What is expected: After locating the line with "Problem: Binder T100, in" in the entries below, output it and each following line up to and including the line with "Y54W among target F43, A45, V96 and M107.", exactly and without pictures.

Given data section start

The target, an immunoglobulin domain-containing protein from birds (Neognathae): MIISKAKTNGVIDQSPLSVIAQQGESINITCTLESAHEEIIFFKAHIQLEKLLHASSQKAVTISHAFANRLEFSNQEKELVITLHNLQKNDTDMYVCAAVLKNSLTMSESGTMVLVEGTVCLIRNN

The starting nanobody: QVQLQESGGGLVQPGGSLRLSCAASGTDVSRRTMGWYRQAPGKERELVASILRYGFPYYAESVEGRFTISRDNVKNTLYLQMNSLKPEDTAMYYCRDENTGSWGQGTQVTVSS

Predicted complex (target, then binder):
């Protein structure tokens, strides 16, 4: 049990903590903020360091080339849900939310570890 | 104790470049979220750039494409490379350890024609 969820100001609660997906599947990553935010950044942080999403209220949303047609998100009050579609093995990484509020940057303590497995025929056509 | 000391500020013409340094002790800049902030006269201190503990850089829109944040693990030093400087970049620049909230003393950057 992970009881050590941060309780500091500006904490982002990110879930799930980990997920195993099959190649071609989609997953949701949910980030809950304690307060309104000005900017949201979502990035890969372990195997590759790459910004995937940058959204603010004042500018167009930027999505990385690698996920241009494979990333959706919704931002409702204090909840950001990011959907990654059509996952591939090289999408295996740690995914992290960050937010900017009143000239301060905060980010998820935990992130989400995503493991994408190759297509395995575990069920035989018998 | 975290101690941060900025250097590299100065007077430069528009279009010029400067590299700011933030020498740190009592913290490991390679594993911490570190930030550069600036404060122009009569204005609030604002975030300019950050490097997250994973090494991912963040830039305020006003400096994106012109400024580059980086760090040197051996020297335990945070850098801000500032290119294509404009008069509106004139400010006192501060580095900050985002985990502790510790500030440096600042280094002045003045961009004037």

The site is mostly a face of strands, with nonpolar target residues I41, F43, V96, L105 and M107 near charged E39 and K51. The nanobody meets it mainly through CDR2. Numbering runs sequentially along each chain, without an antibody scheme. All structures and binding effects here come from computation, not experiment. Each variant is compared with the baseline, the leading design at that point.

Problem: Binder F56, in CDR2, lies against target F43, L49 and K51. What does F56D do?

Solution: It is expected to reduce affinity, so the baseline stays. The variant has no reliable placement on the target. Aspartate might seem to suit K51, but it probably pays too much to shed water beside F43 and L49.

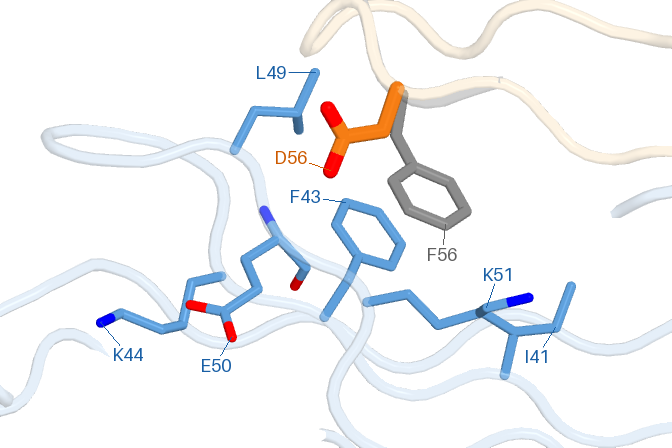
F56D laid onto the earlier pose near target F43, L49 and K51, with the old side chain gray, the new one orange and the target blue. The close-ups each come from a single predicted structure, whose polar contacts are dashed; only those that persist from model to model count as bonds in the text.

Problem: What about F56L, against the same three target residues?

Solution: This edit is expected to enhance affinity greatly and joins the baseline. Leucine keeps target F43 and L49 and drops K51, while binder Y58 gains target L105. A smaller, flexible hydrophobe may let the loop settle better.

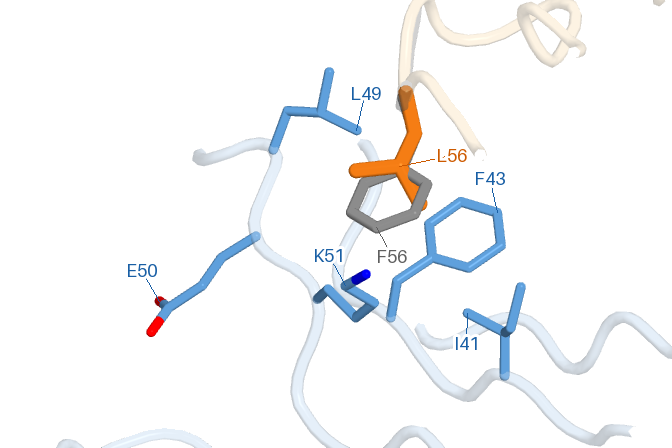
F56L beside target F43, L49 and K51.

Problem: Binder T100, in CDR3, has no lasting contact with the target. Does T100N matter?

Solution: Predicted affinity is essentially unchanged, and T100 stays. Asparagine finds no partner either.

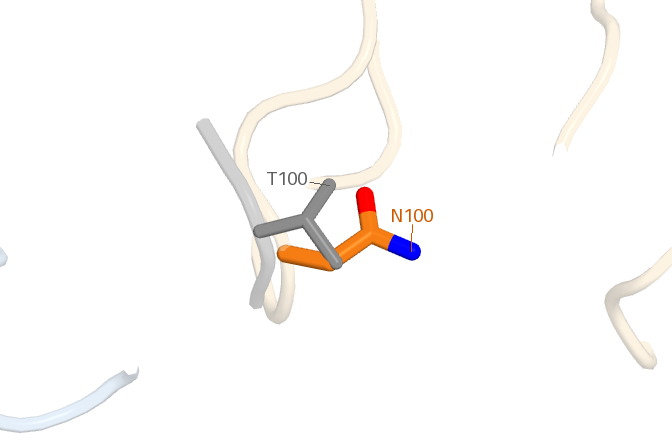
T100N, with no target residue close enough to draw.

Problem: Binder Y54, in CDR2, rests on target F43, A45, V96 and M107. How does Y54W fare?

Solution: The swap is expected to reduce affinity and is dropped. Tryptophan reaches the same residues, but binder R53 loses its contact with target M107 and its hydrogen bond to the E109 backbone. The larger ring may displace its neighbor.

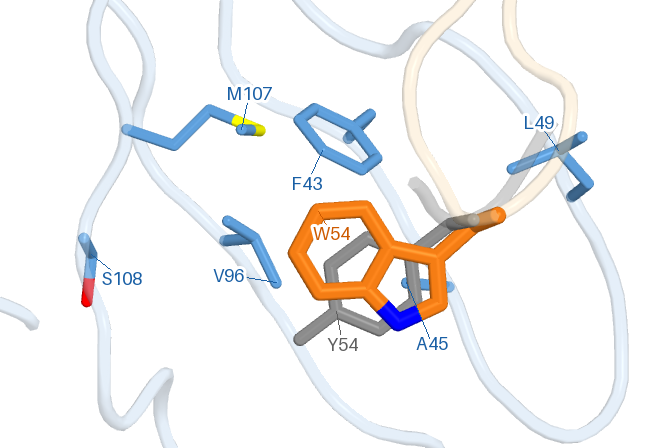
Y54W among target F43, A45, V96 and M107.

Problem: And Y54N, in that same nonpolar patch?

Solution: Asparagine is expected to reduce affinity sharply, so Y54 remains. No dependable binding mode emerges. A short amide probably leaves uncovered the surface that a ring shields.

Given data section end

Exercise solution:
Problem: Binder T100, in CDR3, has no lasting contact with the target. Does T100N matter?

Solution: Predicted affinity is essentially unchanged, and T100 stays. Asparagine finds no partner either.

T100N, with no target residue close enough to draw.

Problem: Binder Y54, in CDR2, rests on target F43, A45, V96 and M107. How does Y54W fare?

Solution: The swap is expected to reduce affinity and is dropped. Tryptophan reaches the same residues, but binder R53 loses its contact with target M107 and its hydrogen bond to the E109 backbone. The larger ring may displace its neighbor.

Y54W among target F43, A45, V96 and M107.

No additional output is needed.